Stored data entries
%%

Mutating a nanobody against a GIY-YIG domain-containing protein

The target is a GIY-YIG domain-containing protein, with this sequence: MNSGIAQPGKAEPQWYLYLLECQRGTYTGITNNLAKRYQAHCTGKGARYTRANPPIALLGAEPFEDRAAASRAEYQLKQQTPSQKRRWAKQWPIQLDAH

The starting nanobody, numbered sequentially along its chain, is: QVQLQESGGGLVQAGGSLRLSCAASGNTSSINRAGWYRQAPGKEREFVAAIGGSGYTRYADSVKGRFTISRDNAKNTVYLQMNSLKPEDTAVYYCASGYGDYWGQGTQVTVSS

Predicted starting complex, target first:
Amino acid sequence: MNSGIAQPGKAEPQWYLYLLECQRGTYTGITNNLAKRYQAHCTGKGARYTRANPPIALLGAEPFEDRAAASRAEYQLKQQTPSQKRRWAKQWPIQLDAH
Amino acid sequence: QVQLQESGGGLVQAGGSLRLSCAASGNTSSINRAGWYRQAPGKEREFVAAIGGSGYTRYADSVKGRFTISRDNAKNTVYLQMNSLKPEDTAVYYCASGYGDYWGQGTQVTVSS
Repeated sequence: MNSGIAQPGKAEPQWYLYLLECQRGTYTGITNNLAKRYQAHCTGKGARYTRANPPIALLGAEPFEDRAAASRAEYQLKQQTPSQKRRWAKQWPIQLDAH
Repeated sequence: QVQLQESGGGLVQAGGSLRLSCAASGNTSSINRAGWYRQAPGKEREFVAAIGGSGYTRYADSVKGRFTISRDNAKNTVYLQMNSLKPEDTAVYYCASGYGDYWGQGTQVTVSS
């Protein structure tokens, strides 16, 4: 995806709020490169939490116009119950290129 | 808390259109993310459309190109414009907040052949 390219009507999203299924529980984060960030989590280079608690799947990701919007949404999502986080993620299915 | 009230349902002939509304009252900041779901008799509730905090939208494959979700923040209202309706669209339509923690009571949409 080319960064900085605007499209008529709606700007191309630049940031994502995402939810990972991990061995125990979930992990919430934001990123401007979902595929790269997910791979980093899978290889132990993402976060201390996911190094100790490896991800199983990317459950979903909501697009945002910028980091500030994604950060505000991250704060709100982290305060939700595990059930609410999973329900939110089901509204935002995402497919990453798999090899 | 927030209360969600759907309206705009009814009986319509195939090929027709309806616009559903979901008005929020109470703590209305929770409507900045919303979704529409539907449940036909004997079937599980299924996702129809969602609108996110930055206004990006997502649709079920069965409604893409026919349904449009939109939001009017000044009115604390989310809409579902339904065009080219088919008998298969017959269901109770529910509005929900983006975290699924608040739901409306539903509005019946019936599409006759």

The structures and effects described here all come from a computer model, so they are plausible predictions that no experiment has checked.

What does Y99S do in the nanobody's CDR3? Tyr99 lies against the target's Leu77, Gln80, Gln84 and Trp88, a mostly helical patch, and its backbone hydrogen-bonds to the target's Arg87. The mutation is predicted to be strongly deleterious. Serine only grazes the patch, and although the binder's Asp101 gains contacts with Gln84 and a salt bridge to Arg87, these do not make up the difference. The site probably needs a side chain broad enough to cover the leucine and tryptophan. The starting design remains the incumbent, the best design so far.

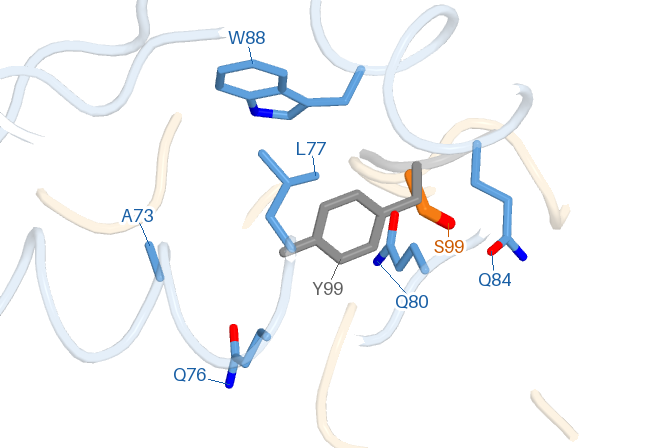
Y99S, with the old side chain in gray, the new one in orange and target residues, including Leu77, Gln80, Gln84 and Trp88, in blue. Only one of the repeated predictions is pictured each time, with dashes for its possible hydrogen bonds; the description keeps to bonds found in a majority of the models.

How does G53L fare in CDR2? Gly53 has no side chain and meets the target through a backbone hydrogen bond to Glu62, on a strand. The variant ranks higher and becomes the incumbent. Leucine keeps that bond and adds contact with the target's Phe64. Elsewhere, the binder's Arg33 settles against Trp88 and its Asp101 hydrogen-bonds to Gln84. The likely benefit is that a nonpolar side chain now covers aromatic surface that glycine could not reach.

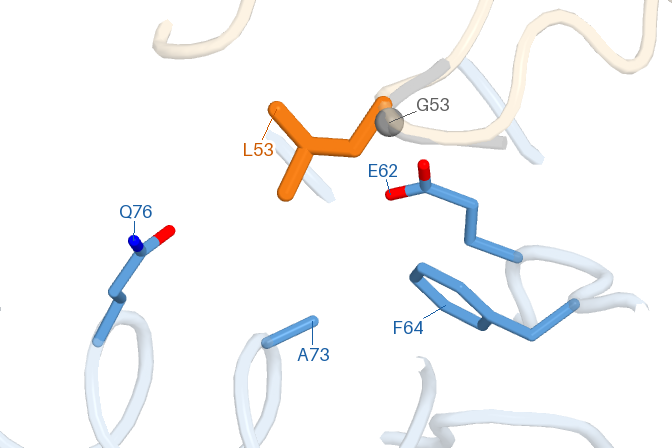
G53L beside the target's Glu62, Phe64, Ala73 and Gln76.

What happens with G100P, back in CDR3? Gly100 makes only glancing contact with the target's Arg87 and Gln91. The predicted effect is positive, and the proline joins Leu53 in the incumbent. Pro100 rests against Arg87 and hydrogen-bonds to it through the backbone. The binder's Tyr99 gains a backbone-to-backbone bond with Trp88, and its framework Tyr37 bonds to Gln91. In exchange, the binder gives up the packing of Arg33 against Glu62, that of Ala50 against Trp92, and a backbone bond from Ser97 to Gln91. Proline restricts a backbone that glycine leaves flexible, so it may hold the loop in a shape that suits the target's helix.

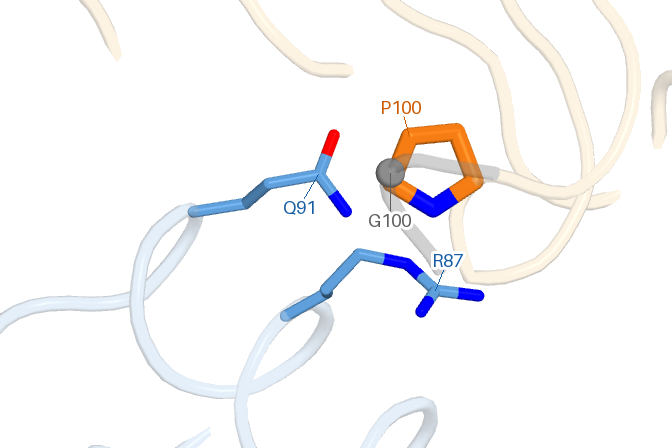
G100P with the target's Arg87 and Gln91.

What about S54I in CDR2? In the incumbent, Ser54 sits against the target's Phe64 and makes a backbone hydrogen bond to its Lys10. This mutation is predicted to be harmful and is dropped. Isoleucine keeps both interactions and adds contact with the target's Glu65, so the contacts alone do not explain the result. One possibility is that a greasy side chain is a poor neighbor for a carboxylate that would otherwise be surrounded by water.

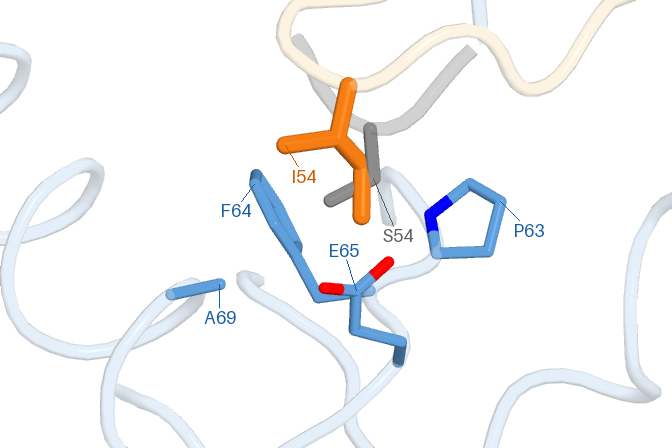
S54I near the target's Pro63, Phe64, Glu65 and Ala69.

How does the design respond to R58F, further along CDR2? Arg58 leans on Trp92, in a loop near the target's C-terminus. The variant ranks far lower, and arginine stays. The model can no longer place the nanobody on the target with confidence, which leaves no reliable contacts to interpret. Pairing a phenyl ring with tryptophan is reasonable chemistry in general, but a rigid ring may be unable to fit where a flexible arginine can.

%%
%%

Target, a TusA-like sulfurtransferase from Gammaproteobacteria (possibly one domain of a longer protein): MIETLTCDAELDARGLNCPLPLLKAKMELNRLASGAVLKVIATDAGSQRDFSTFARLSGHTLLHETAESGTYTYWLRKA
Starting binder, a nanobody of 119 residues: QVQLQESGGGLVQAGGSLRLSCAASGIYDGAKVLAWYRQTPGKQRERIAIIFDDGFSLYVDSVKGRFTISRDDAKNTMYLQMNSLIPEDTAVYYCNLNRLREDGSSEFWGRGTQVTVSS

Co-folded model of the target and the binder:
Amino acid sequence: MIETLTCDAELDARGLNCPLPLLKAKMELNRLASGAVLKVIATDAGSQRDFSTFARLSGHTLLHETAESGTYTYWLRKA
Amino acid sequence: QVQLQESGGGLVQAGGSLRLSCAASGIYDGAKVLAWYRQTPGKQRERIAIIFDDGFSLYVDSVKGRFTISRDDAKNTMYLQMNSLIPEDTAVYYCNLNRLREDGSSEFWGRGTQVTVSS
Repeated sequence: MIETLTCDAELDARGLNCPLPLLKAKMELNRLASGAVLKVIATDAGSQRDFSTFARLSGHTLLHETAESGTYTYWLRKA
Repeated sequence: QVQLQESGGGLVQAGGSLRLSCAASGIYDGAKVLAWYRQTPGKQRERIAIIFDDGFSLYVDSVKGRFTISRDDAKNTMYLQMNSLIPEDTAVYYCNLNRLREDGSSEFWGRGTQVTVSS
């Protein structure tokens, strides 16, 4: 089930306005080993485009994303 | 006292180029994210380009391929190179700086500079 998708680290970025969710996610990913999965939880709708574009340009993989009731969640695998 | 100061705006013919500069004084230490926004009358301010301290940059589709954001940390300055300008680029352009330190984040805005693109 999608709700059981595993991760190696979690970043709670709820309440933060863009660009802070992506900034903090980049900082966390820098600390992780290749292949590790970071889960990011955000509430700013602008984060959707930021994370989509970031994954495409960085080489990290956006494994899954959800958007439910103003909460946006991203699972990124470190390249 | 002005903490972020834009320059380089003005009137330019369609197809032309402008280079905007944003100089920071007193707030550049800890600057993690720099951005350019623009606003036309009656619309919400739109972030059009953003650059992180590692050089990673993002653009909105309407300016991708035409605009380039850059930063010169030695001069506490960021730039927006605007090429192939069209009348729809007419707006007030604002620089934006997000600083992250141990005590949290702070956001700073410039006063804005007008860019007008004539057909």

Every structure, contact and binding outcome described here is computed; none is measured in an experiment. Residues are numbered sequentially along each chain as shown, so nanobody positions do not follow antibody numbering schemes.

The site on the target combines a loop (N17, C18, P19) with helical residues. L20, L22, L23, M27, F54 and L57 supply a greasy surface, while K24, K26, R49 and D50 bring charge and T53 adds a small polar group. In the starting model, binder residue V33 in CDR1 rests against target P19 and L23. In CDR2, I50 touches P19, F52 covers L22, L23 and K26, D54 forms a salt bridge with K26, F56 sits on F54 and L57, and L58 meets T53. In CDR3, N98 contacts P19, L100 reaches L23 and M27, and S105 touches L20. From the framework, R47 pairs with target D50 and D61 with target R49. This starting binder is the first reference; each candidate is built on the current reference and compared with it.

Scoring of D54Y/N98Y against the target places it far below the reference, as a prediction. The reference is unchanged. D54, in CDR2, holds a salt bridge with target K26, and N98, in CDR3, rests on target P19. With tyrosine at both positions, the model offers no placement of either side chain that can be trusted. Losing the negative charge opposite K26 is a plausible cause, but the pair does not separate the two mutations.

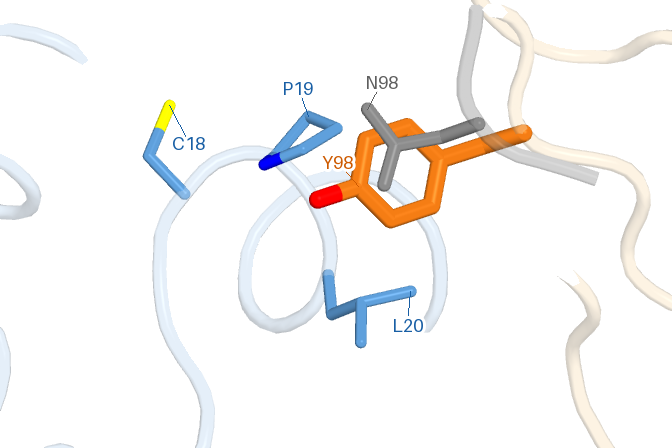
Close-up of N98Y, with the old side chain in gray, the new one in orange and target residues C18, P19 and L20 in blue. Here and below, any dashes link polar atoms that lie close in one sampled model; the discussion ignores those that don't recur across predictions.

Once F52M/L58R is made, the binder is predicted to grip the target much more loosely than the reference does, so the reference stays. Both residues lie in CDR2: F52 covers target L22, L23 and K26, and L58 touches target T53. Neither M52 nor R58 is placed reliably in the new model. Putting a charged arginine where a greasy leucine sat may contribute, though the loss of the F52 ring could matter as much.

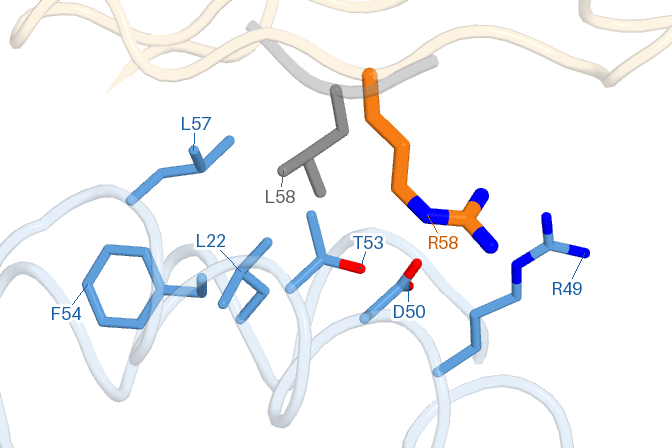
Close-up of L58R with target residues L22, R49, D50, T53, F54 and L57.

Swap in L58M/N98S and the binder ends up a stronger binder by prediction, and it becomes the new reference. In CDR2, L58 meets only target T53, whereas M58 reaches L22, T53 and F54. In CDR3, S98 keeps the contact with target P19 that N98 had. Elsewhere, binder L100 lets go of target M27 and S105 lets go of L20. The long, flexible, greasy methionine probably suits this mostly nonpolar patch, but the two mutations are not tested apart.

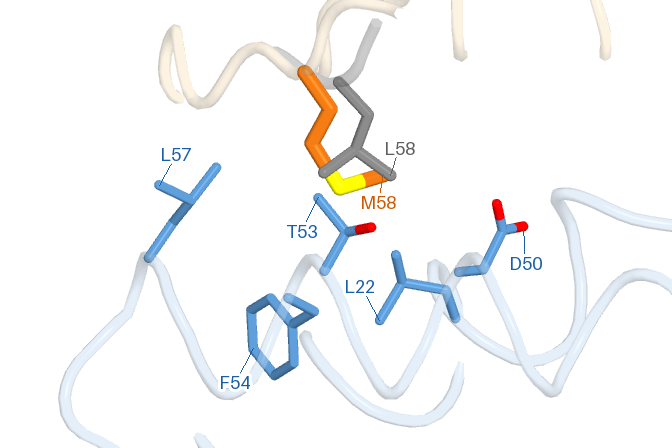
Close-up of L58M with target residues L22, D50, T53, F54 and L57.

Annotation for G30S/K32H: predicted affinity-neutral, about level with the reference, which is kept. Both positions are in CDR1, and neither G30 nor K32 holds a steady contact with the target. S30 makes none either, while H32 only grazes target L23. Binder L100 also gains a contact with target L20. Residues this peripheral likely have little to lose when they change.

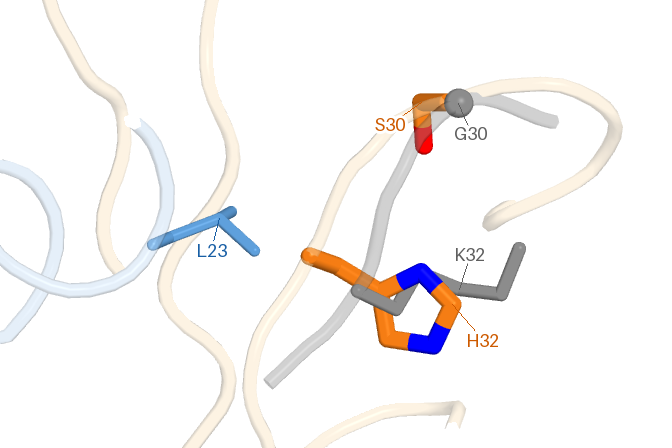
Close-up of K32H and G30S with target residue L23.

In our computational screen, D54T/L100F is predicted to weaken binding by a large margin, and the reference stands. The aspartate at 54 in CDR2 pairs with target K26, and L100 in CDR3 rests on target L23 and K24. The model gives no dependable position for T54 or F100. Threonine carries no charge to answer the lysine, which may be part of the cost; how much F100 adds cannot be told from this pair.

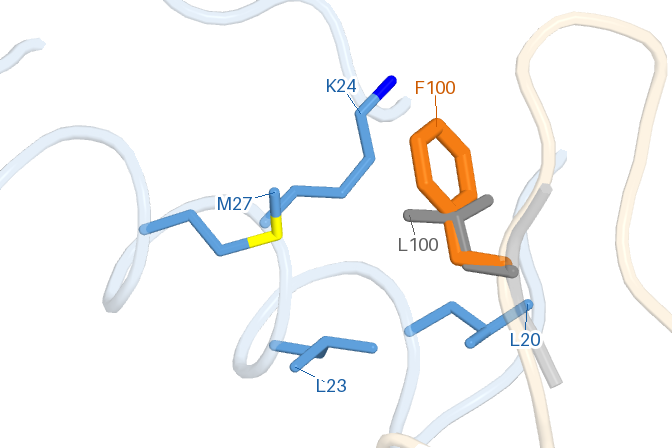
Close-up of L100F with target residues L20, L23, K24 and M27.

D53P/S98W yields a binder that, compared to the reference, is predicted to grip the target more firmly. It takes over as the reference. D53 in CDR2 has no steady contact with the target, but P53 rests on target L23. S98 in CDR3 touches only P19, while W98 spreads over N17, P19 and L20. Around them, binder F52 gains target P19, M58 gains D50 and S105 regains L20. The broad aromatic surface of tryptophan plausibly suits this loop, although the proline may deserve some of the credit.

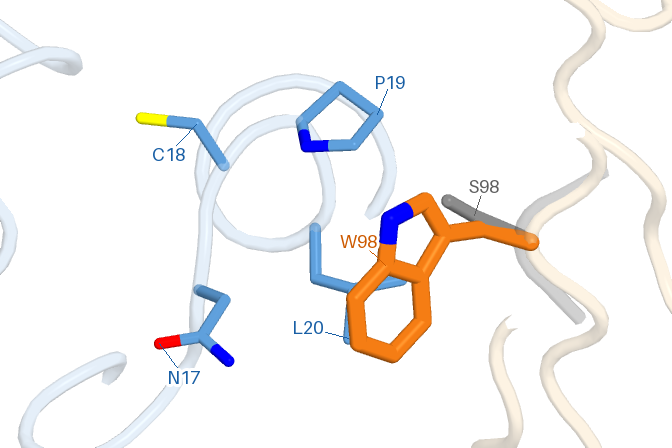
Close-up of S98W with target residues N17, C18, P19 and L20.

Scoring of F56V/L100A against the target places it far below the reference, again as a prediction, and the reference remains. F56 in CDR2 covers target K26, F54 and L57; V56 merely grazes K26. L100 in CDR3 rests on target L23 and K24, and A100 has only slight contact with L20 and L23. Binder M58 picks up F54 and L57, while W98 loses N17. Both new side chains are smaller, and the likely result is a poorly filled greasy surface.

%%

- **WHAT TO DO**: All that belongs in the answer is the run of lines above from the line containing "Mutating a nanobody" through the line containing "The target is", exactly as written.

- **YOUR RESPONSE**:
Mutating a nanobody against a GIY-YIG domain-containing protein

The target is a GIY-YIG domain-containing protein, with this sequence: MNSGIAQPGKAEPQWYLYLLECQRGTYTGITNNLAKRYQAHCTGKGARYTRANPPIALLGAEPFEDRAAASRAEYQLKQQTPSQKRRWAKQWPIQLDAH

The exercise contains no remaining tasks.